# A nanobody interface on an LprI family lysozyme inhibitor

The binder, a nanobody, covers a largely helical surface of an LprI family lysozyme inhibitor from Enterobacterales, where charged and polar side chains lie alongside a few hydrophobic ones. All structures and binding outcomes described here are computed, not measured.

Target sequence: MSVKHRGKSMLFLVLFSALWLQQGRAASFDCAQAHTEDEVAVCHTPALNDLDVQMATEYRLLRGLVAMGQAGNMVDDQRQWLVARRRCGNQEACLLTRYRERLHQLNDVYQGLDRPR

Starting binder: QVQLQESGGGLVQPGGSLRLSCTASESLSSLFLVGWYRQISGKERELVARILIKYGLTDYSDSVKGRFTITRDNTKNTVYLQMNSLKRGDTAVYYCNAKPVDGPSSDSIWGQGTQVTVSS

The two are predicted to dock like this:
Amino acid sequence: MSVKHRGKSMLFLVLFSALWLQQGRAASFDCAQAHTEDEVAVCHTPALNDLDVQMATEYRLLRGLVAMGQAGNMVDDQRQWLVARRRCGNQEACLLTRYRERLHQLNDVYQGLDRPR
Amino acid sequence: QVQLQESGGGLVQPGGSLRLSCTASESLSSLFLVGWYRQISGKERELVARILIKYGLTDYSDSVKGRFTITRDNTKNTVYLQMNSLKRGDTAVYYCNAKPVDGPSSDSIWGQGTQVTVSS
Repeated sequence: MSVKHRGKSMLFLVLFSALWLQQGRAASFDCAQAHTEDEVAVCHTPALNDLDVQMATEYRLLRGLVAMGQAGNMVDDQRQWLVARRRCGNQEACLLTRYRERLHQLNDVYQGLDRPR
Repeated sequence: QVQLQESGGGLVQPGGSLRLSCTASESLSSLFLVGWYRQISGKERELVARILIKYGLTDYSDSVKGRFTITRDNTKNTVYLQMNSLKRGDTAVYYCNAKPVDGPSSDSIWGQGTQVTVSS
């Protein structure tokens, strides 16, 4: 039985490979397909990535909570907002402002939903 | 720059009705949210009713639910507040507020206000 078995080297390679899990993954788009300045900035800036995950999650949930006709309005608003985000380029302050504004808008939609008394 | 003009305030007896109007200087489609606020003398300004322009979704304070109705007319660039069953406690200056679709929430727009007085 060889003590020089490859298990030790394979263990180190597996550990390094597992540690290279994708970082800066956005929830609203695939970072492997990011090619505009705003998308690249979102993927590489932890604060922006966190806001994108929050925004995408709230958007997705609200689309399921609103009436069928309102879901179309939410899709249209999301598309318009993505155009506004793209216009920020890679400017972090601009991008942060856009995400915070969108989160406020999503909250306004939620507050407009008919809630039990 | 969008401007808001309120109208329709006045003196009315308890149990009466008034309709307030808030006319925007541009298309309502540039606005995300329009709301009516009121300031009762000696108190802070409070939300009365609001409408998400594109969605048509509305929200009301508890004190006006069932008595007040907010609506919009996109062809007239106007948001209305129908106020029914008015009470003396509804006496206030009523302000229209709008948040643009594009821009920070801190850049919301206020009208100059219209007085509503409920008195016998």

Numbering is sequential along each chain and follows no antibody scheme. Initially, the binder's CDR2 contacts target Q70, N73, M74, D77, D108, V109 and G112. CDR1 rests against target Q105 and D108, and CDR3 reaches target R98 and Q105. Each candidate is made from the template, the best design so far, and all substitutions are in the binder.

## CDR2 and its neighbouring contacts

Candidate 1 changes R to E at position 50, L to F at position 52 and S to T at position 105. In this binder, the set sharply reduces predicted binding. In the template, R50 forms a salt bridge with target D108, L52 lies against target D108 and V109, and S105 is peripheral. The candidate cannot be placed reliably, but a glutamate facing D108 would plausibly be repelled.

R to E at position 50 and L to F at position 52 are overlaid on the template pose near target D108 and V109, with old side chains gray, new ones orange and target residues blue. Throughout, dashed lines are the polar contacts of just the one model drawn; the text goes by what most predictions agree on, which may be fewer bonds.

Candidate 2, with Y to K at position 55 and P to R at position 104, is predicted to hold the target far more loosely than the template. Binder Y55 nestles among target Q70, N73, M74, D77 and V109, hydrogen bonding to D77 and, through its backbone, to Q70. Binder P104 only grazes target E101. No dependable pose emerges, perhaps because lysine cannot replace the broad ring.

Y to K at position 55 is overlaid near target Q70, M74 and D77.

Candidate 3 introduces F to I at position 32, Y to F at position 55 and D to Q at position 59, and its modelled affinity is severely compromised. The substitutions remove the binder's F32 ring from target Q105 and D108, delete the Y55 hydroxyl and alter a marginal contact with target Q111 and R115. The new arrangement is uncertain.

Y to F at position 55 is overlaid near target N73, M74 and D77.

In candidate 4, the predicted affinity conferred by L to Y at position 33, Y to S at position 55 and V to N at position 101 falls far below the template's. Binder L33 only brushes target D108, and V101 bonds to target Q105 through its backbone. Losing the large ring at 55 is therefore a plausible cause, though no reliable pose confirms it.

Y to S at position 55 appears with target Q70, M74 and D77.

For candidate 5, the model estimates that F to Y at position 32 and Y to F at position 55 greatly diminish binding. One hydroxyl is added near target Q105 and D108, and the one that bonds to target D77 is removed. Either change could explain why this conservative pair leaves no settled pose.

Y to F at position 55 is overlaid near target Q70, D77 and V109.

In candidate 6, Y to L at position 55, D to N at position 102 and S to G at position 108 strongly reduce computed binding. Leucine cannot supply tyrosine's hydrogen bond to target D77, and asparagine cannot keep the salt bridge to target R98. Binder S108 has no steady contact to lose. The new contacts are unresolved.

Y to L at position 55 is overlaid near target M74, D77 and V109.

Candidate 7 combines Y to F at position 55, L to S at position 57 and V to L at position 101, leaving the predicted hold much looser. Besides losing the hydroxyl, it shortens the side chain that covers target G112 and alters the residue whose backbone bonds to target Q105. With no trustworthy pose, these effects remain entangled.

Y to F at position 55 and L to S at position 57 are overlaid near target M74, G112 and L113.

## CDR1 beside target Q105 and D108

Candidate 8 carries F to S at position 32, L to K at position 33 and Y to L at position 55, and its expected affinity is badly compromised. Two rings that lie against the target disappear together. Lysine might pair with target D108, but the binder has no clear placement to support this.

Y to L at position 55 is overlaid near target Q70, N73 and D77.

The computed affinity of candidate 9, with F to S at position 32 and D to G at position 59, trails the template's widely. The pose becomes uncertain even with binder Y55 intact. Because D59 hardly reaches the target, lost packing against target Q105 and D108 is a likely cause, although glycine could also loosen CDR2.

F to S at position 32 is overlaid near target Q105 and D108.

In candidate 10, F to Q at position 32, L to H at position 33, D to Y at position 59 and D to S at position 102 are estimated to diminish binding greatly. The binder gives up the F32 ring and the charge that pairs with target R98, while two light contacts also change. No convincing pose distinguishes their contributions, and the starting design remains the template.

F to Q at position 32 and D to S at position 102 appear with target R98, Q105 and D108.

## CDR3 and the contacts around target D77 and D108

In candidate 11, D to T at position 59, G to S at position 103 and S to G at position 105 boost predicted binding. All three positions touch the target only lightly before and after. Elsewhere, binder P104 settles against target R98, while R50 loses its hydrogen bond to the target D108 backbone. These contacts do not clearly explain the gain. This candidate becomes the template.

▬▬▬

> What you will do: Reproduce each of the records word for word.

> Problem solution:
# A nanobody interface on an LprI family lysozyme inhibitor

The binder, a nanobody, covers a largely helical surface of an LprI family lysozyme inhibitor from Enterobacterales, where charged and polar side chains lie alongside a few hydrophobic ones. All structures and binding outcomes described here are computed, not measured.

Target sequence: MSVKHRGKSMLFLVLFSALWLQQGRAASFDCAQAHTEDEVAVCHTPALNDLDVQMATEYRLLRGLVAMGQAGNMVDDQRQWLVARRRCGNQEACLLTRYRERLHQLNDVYQGLDRPR

Starting binder: QVQLQESGGGLVQPGGSLRLSCTASESLSSLFLVGWYRQISGKERELVARILIKYGLTDYSDSVKGRFTITRDNTKNTVYLQMNSLKRGDTAVYYCNAKPVDGPSSDSIWGQGTQVTVSS

The two are predicted to dock like this:
Amino acid sequence: MSVKHRGKSMLFLVLFSALWLQQGRAASFDCAQAHTEDEVAVCHTPALNDLDVQMATEYRLLRGLVAMGQAGNMVDDQRQWLVARRRCGNQEACLLTRYRERLHQLNDVYQGLDRPR
Amino acid sequence: QVQLQESGGGLVQPGGSLRLSCTASESLSSLFLVGWYRQISGKERELVARILIKYGLTDYSDSVKGRFTITRDNTKNTVYLQMNSLKRGDTAVYYCNAKPVDGPSSDSIWGQGTQVTVSS
Repeated sequence: MSVKHRGKSMLFLVLFSALWLQQGRAASFDCAQAHTEDEVAVCHTPALNDLDVQMATEYRLLRGLVAMGQAGNMVDDQRQWLVARRRCGNQEACLLTRYRERLHQLNDVYQGLDRPR
Repeated sequence: QVQLQESGGGLVQPGGSLRLSCTASESLSSLFLVGWYRQISGKERELVARILIKYGLTDYSDSVKGRFTITRDNTKNTVYLQMNSLKRGDTAVYYCNAKPVDGPSSDSIWGQGTQVTVSS
């Protein structure tokens, strides 16, 4: 039985490979397909990535909570907002402002939903 | 720059009705949210009713639910507040507020206000 078995080297390679899990993954788009300045900035800036995950999650949930006709309005608003985000380029302050504004808008939609008394 | 003009305030007896109007200087489609606020003398300004322009979704304070109705007319660039069953406690200056679709929430727009007085 060889003590020089490859298990030790394979263990180190597996550990390094597992540690290279994708970082800066956005929830609203695939970072492997990011090619505009705003998308690249979102993927590489932890604060922006966190806001994108929050925004995408709230958007997705609200689309399921609103009436069928309102879901179309939410899709249209999301598309318009993505155009506004793209216009920020890679400017972090601009991008942060856009995400915070969108989160406020999503909250306004939620507050407009008919809630039990 | 969008401007808001309120109208329709006045003196009315308890149990009466008034309709307030808030006319925007541009298309309502540039606005995300329009709301009516009121300031009762000696108190802070409070939300009365609001409408998400594109969605048509509305929200009301508890004190006006069932008595007040907010609506919009996109062809007239106007948001209305129908106020029914008015009470003396509804006496206030009523302000229209709008948040643009594009821009920070801190850049919301206020009208100059219209007085509503409920008195016998």

Numbering is sequential along each chain and follows no antibody scheme. Initially, the binder's CDR2 contacts target Q70, N73, M74, D77, D108, V109 and G112. CDR1 rests against target Q105 and D108, and CDR3 reaches target R98 and Q105. Each candidate is made from the template, the best design so far, and all substitutions are in the binder.

## CDR2 and its neighbouring contacts

Candidate 1 changes R to E at position 50, L to F at position 52 and S to T at position 105. In this binder, the set sharply reduces predicted binding. In the template, R50 forms a salt bridge with target D108, L52 lies against target D108 and V109, and S105 is peripheral. The candidate cannot be placed reliably, but a glutamate facing D108 would plausibly be repelled.

R to E at position 50 and L to F at position 52 are overlaid on the template pose near target D108 and V109, with old side chains gray, new ones orange and target residues blue. Throughout, dashed lines are the polar contacts of just the one model drawn; the text goes by what most predictions agree on, which may be fewer bonds.

Candidate 2, with Y to K at position 55 and P to R at position 104, is predicted to hold the target far more loosely than the template. Binder Y55 nestles among target Q70, N73, M74, D77 and V109, hydrogen bonding to D77 and, through its backbone, to Q70. Binder P104 only grazes target E101. No dependable pose emerges, perhaps because lysine cannot replace the broad ring.

Y to K at position 55 is overlaid near target Q70, M74 and D77.

Candidate 3 introduces F to I at position 32, Y to F at position 55 and D to Q at position 59, and its modelled affinity is severely compromised. The substitutions remove the binder's F32 ring from target Q105 and D108, delete the Y55 hydroxyl and alter a marginal contact with target Q111 and R115. The new arrangement is uncertain.

Y to F at position 55 is overlaid near target N73, M74 and D77.

In candidate 4, the predicted affinity conferred by L to Y at position 33, Y to S at position 55 and V to N at position 101 falls far below the template's. Binder L33 only brushes target D108, and V101 bonds to target Q105 through its backbone. Losing the large ring at 55 is therefore a plausible cause, though no reliable pose confirms it.

Y to S at position 55 appears with target Q70, M74 and D77.

For candidate 5, the model estimates that F to Y at position 32 and Y to F at position 55 greatly diminish binding. One hydroxyl is added near target Q105 and D108, and the one that bonds to target D77 is removed. Either change could explain why this conservative pair leaves no settled pose.

Y to F at position 55 is overlaid near target Q70, D77 and V109.

In candidate 6, Y to L at position 55, D to N at position 102 and S to G at position 108 strongly reduce computed binding. Leucine cannot supply tyrosine's hydrogen bond to target D77, and asparagine cannot keep the salt bridge to target R98. Binder S108 has no steady contact to lose. The new contacts are unresolved.

Y to L at position 55 is overlaid near target M74, D77 and V109.

Candidate 7 combines Y to F at position 55, L to S at position 57 and V to L at position 101, leaving the predicted hold much looser. Besides losing the hydroxyl, it shortens the side chain that covers target G112 and alters the residue whose backbone bonds to target Q105. With no trustworthy pose, these effects remain entangled.

Y to F at position 55 and L to S at position 57 are overlaid near target M74, G112 and L113.

## CDR1 beside target Q105 and D108

Candidate 8 carries F to S at position 32, L to K at position 33 and Y to L at position 55, and its expected affinity is badly compromised. Two rings that lie against the target disappear together. Lysine might pair with target D108, but the binder has no clear placement to support this.

Y to L at position 55 is overlaid near target Q70, N73 and D77.

The computed affinity of candidate 9, with F to S at position 32 and D to G at position 59, trails the template's widely. The pose becomes uncertain even with binder Y55 intact. Because D59 hardly reaches the target, lost packing against target Q105 and D108 is a likely cause, although glycine could also loosen CDR2.

F to S at position 32 is overlaid near target Q105 and D108.

In candidate 10, F to Q at position 32, L to H at position 33, D to Y at position 59 and D to S at position 102 are estimated to diminish binding greatly. The binder gives up the F32 ring and the charge that pairs with target R98, while two light contacts also change. No convincing pose distinguishes their contributions, and the starting design remains the template.

F to Q at position 32 and D to S at position 102 appear with target R98, Q105 and D108.

## CDR3 and the contacts around target D77 and D108

In candidate 11, D to T at position 59, G to S at position 103 and S to G at position 105 boost predicted binding. All three positions touch the target only lightly before and after. Elsewhere, binder P104 settles against target R98, while R50 loses its hydrogen bond to the target D108 backbone. These contacts do not clearly explain the gain. This candidate becomes the template.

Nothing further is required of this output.